Developing an approach of self-compassion and a willingness to let go starts with practice. So where and how to start?
3 steps to self-compassion
First: Make the choice that you’ll at least try a new approach to thinking about yourself. Commit to treating yourself more kindly — call it letting go of self-judgment, going easier on yourself, practicing self-compassion or whatever resonates most.
To strengthen the muscle, Dr. Brewer suggests “any type of practice that helps us stay in the moment and notice what it feels like to get caught up. See how painful that is compared to being kind to ourselves.”
One of the most portable and evidence-based practices for noticing our thoughts and learning to let them go is meditation. Try mindfulness meditation, which involves anchoring your attention on the breath as a tool to stay present without getting lost in judgments, stories and assumptions.
(Read more: How to Meditate)
You can also interrupt the spiral of negative self-talk by focusing your energy on something external that you care about, which can help you establish perspective and a sense of meaning beyond yourself.
“If you can do things to get yourself out of your own head, like going out and volunteering or doing something nice for a family member, these things can help lift the negative voices that are going on in your head,” said Emily Esfahani Smith, author of “The Power of Meaning: Crafting a Life That Matters.”
The second step to self-compassion is to meet your criticism with kindness. If your inner critic says, “You’re lazy and worthless,” respond with a reminder: “You’re doing your best” or “We all make mistakes.”
But it’s step three, according to Dr. Brewer, that is most important if you want to make the shift sustainable in the long term: Make a deliberate, conscious effort to recognize the difference between how you feel when caught up in self-criticism, and how you feel when you can let go of it.
“That’s where you start to hack the reward-based learning system,” Dr. Brewer said.
A part of our brains called the orbitofrontal cortex is, according to Dr. Brewer, always looking for the “BBO — the bigger better offer.”

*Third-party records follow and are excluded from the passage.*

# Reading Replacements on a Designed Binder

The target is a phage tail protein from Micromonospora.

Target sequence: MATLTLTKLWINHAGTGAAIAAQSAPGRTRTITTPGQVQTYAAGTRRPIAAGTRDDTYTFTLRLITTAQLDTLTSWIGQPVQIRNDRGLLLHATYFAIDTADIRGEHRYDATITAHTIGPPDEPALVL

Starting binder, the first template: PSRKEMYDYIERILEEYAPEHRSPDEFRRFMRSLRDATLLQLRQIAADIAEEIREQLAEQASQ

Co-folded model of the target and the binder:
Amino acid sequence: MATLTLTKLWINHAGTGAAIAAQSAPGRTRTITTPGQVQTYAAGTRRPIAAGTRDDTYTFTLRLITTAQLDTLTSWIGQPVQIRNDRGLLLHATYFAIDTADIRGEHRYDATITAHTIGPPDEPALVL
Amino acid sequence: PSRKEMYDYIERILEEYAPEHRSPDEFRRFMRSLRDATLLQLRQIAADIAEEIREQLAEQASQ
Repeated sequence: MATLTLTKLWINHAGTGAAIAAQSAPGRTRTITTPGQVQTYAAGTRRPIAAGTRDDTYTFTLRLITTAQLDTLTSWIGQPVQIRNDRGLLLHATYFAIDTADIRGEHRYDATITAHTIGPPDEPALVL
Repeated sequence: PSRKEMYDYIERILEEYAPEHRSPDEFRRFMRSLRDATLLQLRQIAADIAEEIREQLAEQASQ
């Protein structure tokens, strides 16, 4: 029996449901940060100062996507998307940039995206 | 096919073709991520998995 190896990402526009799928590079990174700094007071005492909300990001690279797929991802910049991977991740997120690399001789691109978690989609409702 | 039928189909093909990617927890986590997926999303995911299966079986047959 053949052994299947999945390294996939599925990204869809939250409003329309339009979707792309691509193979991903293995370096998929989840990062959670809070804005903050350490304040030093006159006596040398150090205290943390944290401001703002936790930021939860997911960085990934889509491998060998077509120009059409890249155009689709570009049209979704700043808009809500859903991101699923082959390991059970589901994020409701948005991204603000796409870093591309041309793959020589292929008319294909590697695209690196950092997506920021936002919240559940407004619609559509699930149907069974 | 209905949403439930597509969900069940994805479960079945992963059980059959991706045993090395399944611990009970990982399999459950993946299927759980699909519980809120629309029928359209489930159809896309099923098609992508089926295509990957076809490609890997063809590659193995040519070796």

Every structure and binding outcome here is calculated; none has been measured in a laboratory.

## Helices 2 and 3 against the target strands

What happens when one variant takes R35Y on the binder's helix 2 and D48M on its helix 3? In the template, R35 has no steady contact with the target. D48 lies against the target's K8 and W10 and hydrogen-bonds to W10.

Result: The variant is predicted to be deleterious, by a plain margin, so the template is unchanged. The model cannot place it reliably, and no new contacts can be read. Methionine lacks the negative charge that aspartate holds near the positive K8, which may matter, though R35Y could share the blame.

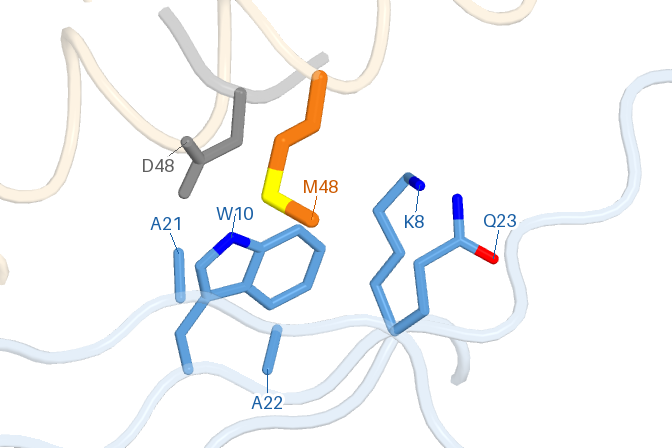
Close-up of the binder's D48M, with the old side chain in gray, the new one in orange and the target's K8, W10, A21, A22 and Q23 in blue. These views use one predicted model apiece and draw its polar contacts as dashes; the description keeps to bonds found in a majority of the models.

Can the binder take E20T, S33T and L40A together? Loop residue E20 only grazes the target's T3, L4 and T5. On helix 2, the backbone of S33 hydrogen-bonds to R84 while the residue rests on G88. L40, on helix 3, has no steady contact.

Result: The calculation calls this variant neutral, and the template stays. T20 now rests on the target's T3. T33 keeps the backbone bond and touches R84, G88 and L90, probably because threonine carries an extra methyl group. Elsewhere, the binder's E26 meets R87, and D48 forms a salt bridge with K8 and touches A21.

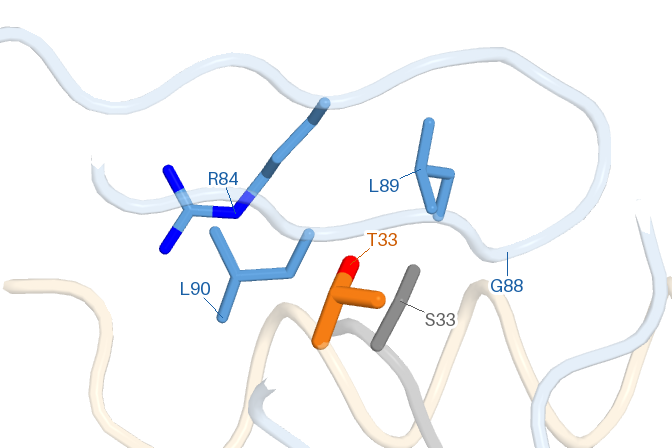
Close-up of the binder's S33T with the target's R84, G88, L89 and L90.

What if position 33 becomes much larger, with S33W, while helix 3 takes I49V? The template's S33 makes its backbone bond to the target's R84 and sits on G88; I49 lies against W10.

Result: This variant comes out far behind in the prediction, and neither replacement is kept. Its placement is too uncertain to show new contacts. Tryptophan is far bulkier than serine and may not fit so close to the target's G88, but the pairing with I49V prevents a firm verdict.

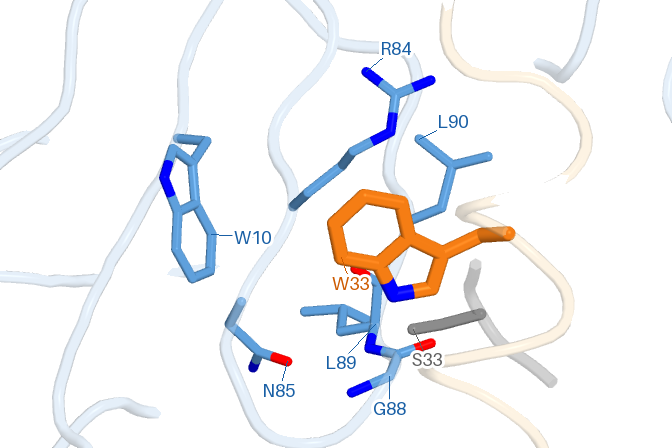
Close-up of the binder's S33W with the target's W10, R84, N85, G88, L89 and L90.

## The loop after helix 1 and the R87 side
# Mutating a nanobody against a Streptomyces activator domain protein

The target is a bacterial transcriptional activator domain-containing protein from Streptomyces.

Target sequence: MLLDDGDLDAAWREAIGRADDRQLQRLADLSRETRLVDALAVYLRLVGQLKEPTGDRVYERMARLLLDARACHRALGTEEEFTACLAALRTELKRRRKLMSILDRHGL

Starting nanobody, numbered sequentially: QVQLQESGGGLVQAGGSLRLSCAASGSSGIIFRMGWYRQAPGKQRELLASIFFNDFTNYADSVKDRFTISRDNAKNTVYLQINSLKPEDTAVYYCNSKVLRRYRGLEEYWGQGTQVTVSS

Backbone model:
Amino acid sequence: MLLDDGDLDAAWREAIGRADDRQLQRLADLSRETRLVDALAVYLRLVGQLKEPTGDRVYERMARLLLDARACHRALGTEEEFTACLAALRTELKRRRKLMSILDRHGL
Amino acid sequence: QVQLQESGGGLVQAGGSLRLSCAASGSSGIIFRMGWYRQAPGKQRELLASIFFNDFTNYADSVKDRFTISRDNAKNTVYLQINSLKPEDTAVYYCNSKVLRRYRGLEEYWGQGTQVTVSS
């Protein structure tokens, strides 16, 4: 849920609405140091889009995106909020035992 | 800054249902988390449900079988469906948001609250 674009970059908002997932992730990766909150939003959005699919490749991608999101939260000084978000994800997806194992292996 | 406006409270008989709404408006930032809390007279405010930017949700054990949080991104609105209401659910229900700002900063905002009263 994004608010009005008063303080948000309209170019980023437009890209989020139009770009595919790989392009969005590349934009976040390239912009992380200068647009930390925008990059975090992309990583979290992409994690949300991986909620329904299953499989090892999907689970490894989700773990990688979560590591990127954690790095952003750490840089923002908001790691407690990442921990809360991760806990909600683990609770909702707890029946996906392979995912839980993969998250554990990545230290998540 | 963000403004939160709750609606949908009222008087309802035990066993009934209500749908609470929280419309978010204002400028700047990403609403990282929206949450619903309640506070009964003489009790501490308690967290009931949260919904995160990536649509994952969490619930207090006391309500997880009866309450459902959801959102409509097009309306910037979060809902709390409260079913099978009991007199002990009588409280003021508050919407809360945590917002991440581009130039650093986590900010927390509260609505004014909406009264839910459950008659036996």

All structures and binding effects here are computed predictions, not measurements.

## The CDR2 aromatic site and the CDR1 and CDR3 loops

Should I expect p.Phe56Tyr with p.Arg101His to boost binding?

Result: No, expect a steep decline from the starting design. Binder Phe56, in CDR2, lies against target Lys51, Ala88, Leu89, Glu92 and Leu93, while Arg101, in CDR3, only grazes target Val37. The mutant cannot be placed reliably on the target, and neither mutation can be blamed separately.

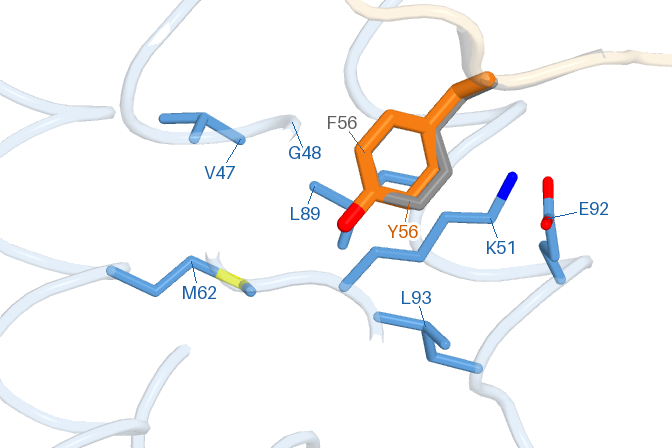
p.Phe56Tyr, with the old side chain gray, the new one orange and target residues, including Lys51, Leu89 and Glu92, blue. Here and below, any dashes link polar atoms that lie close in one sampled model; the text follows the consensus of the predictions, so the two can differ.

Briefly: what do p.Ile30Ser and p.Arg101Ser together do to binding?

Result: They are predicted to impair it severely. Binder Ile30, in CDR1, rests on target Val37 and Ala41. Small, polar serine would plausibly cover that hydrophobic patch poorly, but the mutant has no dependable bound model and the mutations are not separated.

“It compares X vs. Y,” he said, “and if Y is more pleasurable or less painful, it will learn to go with Y.”
Think about it this way: How much better might it feel to take a breath after making a mistake, rather than berating ourselves?
“All you have to do is think of going to a friend,” Dr. Neff said. “If you said, ‘I’m feeling fat and lazy and I’m not succeeding at my job,’ and your friend said, ‘Yeah, you’re a loser. Just give up now. You’re disgusting,’ how motivating would that be?”
This is the linchpin of being kinder to ourselves: Practice what it feels like to treat yourself as you might treat a friend. In order to trade in self-abuse for self-compassion, it has to be a regular habit.
So the next time you’re on the verge of falling into a shame spiral, think of how you’d pull your friend back from falling in, and turn that effort inward. If it feels funny the first time, give it second, third and fourth tries.
And if you forget on the fifth, remember: Four tries is a lot better than zero.